The one-plane vs two-plane debate is one of the most useful frameworks in golf instruction — and one of the most misunderstood. This guide explains what the two swing models actually mean, the body types and tendencies that suit each, the checkpoints to test which you’re already closer to, and the drills that will commit you cleanly to one or the other. Picking a lane saves years of inconsistent ball-striking. Treating both shapes as equally good is fine for the range; on the course, your body needs one repeatable pattern.
What “Plane” Actually Means in the Golf Swing
Ben Hogan introduced the modern conception of the swing plane in Five Lessons: imagine a sheet of glass resting on your shoulders, sloping down to the ball. Your hands and clubhead should travel under that pane on the way back and through. The plane is the angle of that imaginary tilted disc.

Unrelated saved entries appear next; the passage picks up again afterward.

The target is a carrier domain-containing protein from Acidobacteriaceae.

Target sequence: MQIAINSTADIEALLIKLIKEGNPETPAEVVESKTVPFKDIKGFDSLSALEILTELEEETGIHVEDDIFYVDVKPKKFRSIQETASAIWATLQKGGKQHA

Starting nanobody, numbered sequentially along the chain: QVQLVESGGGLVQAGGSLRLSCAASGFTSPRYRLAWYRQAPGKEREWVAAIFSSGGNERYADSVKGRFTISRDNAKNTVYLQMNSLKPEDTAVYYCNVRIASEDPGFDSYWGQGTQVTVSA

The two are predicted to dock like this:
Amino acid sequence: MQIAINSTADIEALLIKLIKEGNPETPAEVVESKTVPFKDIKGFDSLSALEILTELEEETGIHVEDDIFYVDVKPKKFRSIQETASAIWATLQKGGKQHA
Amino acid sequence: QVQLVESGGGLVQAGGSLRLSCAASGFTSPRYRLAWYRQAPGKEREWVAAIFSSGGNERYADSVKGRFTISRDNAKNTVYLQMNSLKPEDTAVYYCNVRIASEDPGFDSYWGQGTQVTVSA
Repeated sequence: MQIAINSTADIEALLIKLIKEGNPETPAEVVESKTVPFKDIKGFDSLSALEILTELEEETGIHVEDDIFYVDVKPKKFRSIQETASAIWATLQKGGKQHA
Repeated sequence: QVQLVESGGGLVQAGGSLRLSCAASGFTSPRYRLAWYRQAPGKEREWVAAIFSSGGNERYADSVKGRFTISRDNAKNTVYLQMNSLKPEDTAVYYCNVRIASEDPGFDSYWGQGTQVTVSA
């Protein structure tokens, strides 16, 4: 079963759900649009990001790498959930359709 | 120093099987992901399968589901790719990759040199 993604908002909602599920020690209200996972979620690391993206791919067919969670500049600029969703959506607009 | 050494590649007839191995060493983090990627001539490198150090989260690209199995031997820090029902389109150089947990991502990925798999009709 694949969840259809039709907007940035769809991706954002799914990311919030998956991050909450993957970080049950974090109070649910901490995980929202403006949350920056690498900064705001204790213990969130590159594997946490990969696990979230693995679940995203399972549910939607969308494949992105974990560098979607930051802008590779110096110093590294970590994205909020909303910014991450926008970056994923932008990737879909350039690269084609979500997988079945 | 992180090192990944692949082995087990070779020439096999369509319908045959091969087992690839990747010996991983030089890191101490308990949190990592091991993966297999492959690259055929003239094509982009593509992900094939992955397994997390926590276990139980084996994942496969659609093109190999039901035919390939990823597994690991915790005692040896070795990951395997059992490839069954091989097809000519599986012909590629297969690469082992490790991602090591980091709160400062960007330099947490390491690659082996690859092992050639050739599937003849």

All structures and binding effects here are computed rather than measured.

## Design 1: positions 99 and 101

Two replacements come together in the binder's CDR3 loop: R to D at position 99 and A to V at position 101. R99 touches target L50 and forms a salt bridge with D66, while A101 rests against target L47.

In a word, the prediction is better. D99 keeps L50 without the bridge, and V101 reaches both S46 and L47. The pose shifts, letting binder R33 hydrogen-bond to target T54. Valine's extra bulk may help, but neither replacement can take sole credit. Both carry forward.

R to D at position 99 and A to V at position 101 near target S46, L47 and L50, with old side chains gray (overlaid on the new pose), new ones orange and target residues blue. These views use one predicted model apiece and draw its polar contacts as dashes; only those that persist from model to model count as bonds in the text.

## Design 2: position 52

Where the one-plane and two-plane systems diverge is in how the arms and shoulders relate to that disc during the backswing. In a one-plane swing, the lead arm matches the shoulder plane — both rotate around the same tilted axis. In a two-plane swing, the arms swing up on a steeper plane while the shoulders turn on a flatter plane, and the two recombine on the way down. Neither is right or wrong. They are two different mechanical solutions to the same delivery problem.
If you want the foundation laid before diving deeper, our explanation of Hogan’s Five Lessons walks through the glass-pane concept in detail. The frameworks below assume you understand that the plane is a tilted disc, not a vertical wall.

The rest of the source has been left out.